SCHIFFSPORTRAIT

 


Die MS ROUSSE PRESTIGE auf der Donau mit der Burgruine Hinterhaus nahe Spitz in der Wachau.


 

Ihren Namen trägt sie gleich zweimal auf beiden Seiten des Bugs und am Heck – in kyrillischer Schrift und in lateinischen Buchstaben, wohl als Zeichen dafür, dass sie zwei Welten verbindet, Bulgarien und Deutschland. Die MS ROUSSE PRESTIGE gehört der bulgarischen Reederei Dunav Tours, ist aber langfristig an Phoenix Reisen verchartert. So trägt sie außen die Hausfarbe des Bonner Veranstalters, auf den Teppichen im Innern das Logo der Reederei aus Rousse, ihrem Heimathafen.

Doch ein Dritter muss noch genannt werden. Gezeichnet und gebaut hat das Schiff die holländische Werft Mervede in Sliedrecht bei Dordrecht. Baubeginn war 2003, die Taufe fand am 18. März 2004 in Rotterdam statt. Danach begann die Jungfernfahrt der MS ROUSSE PRESTIGE nach Passau, wo sie am 29. März 2004 zum ersten Mal festmachte.

Sie fährt unter bulgarischer Flagge und hat zwei Schwesterschiffe, die zwanzig Jahre alt sind und auch immer noch fahren: die MS SOFIA und die MS ROUSSE.

Ein Schiff von 1.500 BRT für die Donau also, nach bewährten Vorbildern gebaut und für dieses Revier maßgeschneidert mit 110 Metern Länge, einer Breite von 11,40 Metern und einem Tiefgang von 1,60 Metern. So passte sie in jede Schleuse und kann, auch wenn der Fluss wenig Wasser führt, noch fahren. In stehendem Wasser erreicht sie eine Geschwindigkeit von 26 Stundenkilometer, mit dem Strom Richtung Mündung ist sie bis zu 31 Stundenkilometer schnell, gegen den Strom schafft sie höchstens 21 Stundenkilometer. Sie fährt mit Diesel, kann maximal 85 Tonnen tanken und verbraucht für die Strecke Passau-Budapest-Passau (1.184 Kilometer) 20 bis 22 Tonnen Diesel, pro Stunde etwa 300 Liter.

Ausgelegt ist die MS ROUSSE PRESTIGE für maximal 161 Passagiere, die 42 Männer und Frauen an der Maschine, an Deck und auf der Brücke, in Küche und Restaurant, in der Bar, in den Kabinen und an der Rezeption betreuen – alle Bulgaren. Von Phoenix ist nur ein Reiseleiter an Bord, seit Jahren Fausto Gencarelli.

 

Das schmucke Schiff hat vier Decks. Auf dem Hauptdeck ganz unten finden wir den Maschinenraum, die Küche, den Besatzungsbereich (alle nicht öffentlich) und Kabinen mit Hunderter Nummern.

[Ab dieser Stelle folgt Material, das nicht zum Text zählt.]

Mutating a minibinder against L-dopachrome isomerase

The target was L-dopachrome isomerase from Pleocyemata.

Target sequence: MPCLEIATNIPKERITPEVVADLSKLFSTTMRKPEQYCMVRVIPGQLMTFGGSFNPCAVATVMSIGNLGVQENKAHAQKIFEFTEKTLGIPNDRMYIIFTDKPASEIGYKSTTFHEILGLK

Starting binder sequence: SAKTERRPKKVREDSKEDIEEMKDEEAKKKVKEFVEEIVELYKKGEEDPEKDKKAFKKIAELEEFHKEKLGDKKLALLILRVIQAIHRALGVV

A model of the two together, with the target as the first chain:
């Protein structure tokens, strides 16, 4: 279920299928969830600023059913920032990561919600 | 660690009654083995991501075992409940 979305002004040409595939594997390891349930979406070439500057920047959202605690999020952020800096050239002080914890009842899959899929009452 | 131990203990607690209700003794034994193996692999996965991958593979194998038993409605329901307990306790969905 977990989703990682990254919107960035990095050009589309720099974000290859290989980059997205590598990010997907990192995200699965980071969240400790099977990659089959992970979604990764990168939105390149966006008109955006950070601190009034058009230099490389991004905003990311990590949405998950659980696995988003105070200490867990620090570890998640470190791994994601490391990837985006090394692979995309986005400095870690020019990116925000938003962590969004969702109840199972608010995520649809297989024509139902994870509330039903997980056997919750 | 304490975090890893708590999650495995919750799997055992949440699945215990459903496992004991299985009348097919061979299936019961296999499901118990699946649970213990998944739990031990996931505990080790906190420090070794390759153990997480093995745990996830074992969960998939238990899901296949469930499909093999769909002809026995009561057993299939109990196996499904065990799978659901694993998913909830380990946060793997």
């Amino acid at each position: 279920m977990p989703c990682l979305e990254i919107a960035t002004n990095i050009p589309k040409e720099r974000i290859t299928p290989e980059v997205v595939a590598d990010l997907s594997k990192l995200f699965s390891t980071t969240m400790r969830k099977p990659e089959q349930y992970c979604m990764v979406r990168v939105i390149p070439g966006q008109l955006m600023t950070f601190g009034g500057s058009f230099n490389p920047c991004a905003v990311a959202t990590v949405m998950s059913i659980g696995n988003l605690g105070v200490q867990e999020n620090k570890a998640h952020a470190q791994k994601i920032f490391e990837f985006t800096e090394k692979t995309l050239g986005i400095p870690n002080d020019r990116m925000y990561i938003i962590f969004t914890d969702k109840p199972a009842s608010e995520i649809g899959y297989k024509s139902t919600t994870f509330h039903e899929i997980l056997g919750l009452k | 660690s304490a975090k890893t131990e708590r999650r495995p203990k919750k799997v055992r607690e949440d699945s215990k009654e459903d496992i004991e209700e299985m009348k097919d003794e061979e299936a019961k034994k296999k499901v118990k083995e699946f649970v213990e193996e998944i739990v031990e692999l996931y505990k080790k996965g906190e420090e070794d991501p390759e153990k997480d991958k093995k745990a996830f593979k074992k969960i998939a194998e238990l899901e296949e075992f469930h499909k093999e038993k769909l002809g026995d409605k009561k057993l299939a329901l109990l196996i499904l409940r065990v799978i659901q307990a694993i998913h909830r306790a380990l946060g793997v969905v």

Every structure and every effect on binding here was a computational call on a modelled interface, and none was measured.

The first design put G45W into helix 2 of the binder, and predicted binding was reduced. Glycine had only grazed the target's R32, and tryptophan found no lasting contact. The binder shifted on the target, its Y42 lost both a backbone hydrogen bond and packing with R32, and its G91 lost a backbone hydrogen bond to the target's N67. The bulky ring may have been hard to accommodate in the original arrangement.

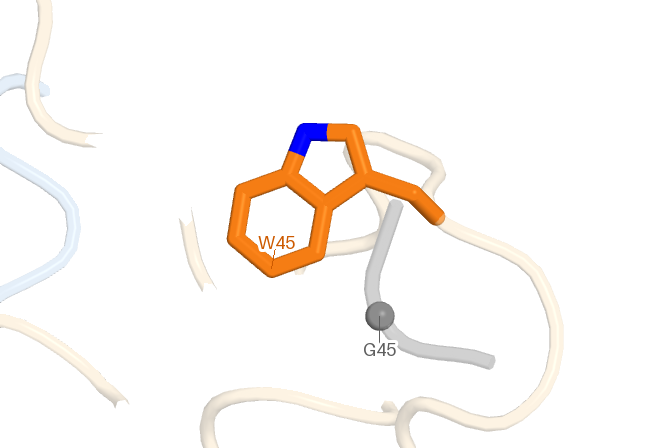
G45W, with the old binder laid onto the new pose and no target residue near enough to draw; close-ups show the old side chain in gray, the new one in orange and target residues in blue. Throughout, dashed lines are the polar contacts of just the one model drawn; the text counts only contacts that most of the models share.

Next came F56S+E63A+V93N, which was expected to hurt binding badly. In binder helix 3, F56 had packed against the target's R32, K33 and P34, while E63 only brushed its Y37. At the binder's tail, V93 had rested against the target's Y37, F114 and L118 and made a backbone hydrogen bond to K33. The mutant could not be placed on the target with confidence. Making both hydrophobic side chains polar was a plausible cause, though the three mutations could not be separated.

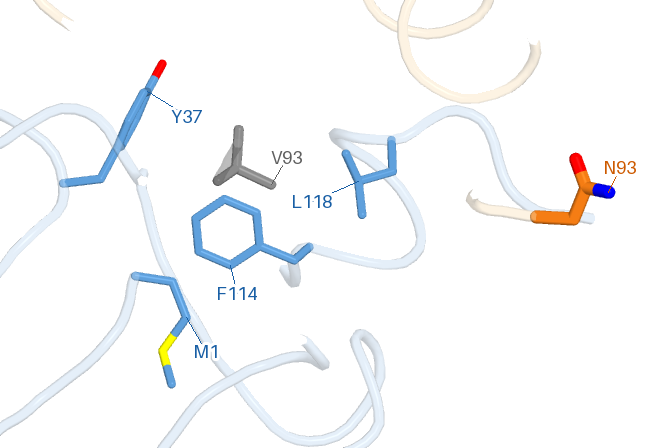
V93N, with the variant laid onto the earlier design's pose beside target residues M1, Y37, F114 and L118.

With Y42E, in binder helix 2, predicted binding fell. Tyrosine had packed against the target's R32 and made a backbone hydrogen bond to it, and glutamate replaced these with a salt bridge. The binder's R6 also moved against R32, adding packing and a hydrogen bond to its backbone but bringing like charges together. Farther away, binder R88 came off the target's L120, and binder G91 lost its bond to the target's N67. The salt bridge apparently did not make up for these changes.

Über dem Hauptdeck liegt das Oberdeck mit Kabinen der Zweihunderter Nummern, dem Friseur Salon und dem Bordarzt. Eine Friseurin ist auf jeder Reise an Bord, ein Bordarzt nur auf den langen bis zur Donaumündung.

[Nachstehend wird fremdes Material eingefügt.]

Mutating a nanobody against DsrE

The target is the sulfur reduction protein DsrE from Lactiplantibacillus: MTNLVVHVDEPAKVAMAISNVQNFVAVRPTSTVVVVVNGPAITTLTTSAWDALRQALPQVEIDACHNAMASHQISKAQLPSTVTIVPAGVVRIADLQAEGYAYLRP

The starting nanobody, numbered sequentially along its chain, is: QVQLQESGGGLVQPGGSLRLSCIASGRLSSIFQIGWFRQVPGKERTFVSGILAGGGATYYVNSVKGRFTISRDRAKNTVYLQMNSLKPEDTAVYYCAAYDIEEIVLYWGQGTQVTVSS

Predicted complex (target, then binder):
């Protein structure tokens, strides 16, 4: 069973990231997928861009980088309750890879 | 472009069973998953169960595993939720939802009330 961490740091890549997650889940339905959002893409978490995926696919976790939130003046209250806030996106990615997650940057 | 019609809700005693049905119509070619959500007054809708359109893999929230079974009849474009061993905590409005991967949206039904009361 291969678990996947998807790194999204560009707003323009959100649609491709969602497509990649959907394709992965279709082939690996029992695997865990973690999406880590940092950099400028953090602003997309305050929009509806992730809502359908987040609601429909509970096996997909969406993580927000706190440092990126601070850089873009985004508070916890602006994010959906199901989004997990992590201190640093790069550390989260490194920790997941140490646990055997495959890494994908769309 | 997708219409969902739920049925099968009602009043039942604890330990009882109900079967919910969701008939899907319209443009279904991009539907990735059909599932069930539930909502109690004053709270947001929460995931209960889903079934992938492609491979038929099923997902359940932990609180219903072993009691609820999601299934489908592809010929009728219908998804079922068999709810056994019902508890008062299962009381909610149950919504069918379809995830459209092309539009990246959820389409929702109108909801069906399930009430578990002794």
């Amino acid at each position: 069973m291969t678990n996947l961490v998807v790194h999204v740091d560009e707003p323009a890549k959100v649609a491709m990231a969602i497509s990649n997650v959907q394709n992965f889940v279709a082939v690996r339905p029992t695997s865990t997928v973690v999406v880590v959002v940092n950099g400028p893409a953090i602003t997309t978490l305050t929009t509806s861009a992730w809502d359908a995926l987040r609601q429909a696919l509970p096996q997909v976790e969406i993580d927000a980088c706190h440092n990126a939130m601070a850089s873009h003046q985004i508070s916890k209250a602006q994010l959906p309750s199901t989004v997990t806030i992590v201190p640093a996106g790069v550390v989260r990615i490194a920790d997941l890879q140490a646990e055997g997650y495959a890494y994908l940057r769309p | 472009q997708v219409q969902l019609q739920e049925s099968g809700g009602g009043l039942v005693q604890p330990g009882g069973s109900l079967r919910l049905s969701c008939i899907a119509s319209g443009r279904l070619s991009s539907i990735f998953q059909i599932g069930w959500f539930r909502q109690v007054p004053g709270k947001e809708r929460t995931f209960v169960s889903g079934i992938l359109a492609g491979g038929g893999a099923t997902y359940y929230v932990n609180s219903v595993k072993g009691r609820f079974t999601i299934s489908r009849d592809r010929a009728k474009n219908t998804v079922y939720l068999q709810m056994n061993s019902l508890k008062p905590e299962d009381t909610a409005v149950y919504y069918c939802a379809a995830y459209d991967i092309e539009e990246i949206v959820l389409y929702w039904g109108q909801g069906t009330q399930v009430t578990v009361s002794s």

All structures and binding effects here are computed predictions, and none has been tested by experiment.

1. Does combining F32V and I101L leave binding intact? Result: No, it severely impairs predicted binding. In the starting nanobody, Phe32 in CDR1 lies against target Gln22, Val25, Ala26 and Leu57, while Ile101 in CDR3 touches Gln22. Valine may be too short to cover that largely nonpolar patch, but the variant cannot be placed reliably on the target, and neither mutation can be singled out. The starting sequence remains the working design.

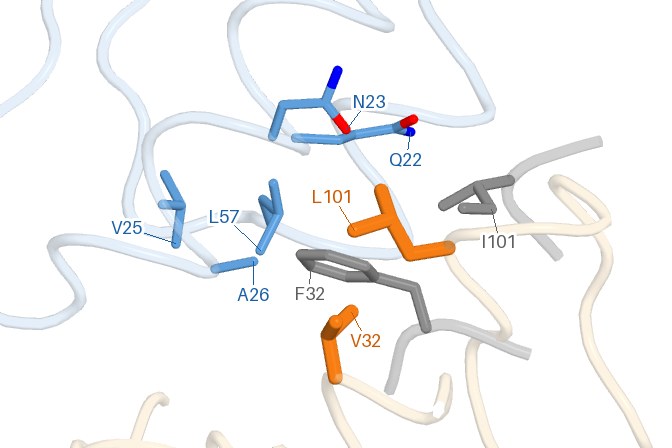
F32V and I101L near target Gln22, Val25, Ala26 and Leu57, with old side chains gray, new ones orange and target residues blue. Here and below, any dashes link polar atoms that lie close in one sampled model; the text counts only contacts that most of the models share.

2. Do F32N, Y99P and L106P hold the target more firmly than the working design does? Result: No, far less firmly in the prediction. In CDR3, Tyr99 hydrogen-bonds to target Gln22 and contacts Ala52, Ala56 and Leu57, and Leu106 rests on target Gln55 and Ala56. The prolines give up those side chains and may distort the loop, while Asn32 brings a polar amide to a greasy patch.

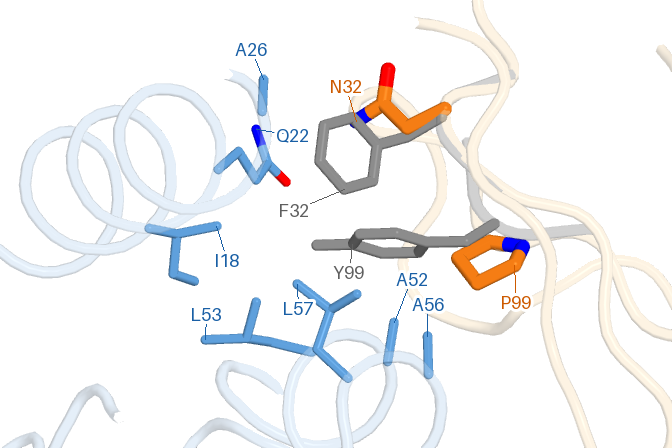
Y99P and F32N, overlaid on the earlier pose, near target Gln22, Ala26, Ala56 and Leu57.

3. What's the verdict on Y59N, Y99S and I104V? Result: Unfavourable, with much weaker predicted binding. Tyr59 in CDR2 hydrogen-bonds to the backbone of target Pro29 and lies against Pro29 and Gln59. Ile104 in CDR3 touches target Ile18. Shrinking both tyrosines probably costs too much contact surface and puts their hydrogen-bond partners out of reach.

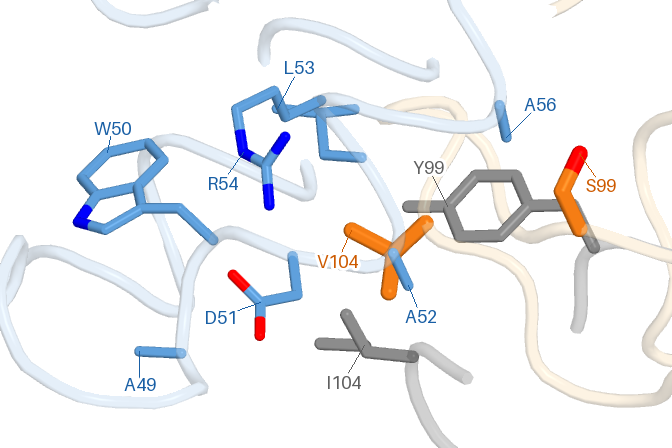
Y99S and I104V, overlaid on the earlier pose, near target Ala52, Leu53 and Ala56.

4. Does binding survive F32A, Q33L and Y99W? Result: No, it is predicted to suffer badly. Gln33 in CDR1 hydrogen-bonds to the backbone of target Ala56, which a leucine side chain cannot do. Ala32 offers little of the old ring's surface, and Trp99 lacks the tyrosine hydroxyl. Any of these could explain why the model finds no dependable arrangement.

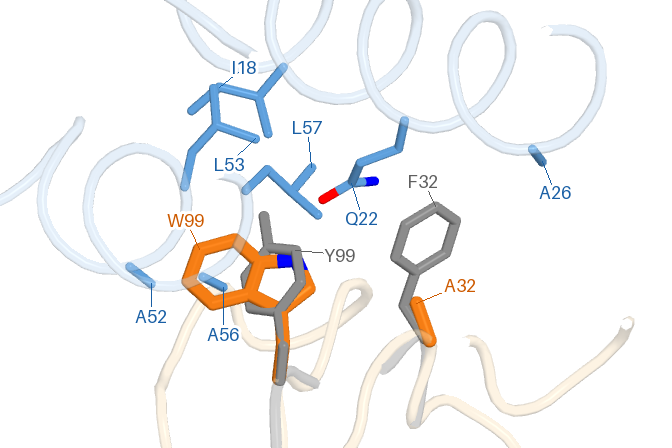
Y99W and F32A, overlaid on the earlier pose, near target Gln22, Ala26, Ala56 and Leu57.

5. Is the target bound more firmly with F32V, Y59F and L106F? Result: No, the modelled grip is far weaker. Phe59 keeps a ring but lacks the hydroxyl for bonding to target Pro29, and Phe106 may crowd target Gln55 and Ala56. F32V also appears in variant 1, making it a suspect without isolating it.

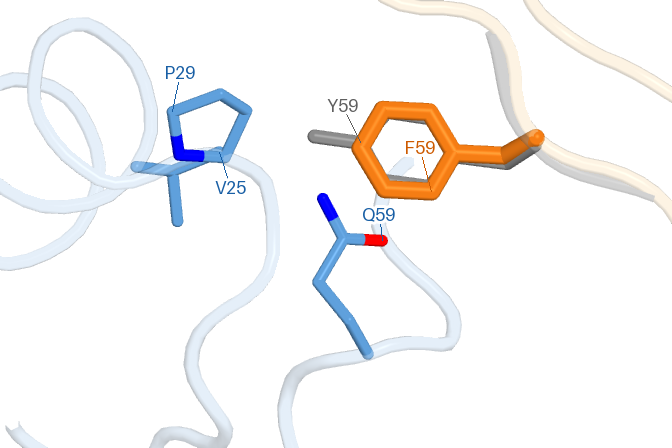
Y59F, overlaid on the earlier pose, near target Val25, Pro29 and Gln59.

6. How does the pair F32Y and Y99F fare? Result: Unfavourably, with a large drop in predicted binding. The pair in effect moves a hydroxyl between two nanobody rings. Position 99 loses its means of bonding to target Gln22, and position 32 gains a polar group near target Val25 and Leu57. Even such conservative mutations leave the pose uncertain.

Auf dem Panoramadeck liegen die Kabinen mit den Dreihunderter Nummern, die so genannten Komfort-Kabinen, drei Quadratmeter größer als die anderen und mit Fenstern, die zu öffnen sind. Auf diesem Deck schlägt auch das Herz des Schiffes, die Rezeption, die Tag und Nacht besetzt ist. Im Achterschiff liegt das Restaurant, im Bug die Panorama Bar.

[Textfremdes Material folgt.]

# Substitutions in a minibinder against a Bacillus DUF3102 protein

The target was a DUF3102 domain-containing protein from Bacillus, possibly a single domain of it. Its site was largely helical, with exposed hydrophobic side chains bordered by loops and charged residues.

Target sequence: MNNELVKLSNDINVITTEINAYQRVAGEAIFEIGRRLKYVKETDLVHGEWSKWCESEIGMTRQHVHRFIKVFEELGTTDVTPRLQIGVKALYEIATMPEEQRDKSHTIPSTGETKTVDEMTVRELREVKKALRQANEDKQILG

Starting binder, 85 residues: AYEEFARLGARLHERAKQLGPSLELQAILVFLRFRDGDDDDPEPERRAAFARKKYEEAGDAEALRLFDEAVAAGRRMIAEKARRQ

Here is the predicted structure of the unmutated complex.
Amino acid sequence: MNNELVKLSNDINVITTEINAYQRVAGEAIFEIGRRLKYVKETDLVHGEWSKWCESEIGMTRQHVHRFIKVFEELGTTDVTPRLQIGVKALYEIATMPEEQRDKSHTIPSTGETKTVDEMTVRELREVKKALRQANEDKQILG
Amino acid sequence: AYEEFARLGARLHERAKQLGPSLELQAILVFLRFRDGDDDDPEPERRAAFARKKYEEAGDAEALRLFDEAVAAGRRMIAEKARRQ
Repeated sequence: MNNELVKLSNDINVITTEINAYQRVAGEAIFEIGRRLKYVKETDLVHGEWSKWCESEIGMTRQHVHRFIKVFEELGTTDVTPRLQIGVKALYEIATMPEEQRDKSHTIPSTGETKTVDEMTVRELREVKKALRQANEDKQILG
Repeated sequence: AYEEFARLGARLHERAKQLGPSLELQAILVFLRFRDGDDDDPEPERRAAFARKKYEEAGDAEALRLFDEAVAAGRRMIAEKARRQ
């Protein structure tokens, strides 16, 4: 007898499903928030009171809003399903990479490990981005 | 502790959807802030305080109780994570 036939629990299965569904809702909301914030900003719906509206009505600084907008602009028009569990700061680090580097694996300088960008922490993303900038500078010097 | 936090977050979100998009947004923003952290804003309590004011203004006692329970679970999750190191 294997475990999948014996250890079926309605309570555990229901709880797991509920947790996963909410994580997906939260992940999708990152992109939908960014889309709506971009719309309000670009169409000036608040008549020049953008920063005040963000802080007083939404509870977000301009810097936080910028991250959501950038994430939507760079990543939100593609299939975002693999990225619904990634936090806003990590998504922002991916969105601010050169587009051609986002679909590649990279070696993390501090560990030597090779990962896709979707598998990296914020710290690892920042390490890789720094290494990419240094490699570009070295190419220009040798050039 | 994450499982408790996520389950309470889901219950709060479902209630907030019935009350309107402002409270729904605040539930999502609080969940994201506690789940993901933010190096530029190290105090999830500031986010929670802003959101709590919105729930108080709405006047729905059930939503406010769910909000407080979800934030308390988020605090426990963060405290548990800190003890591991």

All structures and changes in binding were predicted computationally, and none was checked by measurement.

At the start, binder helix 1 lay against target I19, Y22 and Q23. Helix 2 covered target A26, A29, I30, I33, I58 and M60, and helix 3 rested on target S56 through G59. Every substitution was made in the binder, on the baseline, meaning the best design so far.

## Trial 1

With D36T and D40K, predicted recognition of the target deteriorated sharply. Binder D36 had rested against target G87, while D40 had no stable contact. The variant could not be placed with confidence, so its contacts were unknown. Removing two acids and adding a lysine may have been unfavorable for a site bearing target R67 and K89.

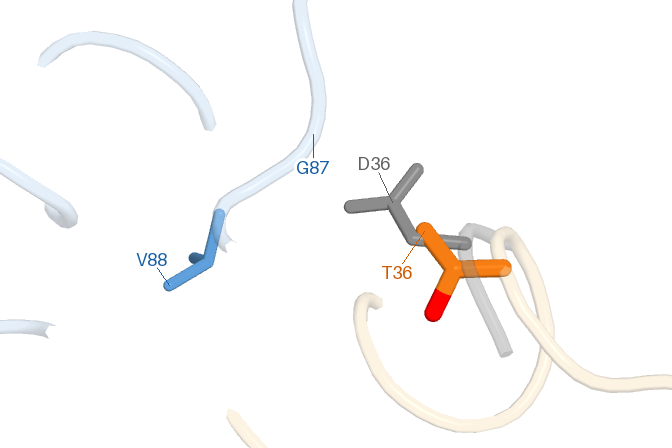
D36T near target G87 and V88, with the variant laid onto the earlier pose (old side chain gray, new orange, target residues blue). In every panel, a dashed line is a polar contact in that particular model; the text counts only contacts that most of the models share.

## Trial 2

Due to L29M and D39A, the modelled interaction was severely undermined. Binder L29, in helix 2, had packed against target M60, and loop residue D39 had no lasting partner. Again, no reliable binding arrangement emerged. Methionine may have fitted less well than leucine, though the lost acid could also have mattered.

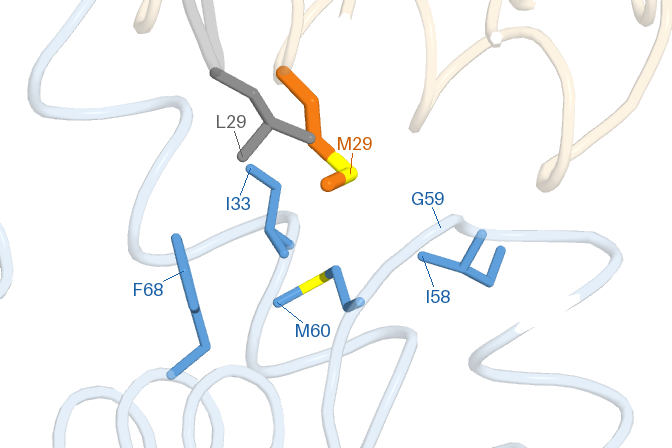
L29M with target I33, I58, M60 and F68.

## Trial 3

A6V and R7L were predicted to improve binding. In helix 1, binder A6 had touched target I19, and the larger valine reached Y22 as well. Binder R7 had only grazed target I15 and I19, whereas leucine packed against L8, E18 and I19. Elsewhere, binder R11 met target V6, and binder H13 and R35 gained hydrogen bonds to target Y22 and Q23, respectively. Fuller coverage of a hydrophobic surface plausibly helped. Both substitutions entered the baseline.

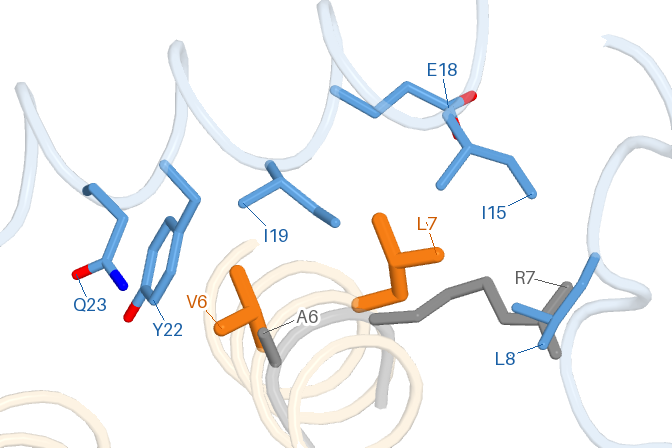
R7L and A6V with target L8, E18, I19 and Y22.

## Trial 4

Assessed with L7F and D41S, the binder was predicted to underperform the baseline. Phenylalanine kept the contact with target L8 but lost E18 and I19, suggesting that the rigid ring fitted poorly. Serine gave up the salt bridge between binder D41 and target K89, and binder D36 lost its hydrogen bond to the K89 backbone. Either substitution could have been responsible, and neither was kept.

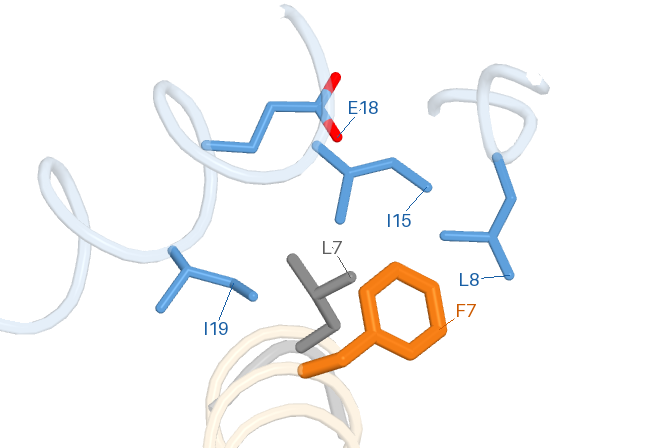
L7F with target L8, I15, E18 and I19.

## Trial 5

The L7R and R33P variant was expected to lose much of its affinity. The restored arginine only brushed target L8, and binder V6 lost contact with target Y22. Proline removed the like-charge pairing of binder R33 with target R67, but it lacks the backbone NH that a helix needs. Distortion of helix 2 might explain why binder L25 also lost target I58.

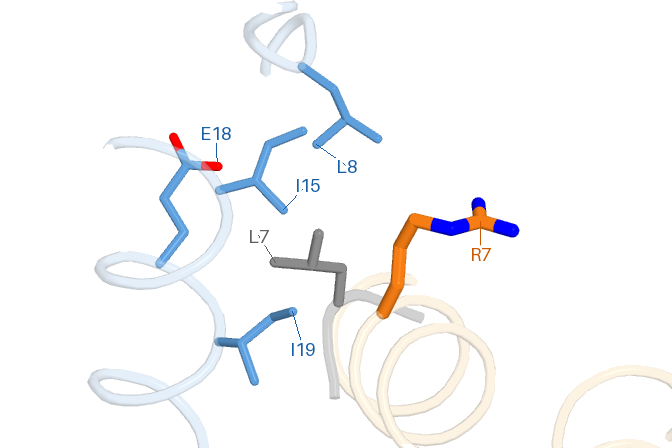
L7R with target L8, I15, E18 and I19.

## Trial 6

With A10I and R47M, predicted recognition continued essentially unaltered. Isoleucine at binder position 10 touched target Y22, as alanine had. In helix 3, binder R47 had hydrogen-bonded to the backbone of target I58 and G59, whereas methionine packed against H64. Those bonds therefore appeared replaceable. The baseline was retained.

Ganz oben dann das Sonnendeck mit dem Gehirn der Schiffes, der Brücke, die man von allen Seiten einsehen kann, aber allenfalls auf Einladung betreten darf. Hinter der Brücke eine Bar, die immer mal wieder genutzt werden kann, und hinter ihr über mehr als die halbe Länge des Schiffs genügend Liegestühle, ein paar runde Tische, ein Jacuzzi, ein Lauftrainer und ein Ergometer. Bei starker Sonne lassen sich Sonnensegel aufspannen.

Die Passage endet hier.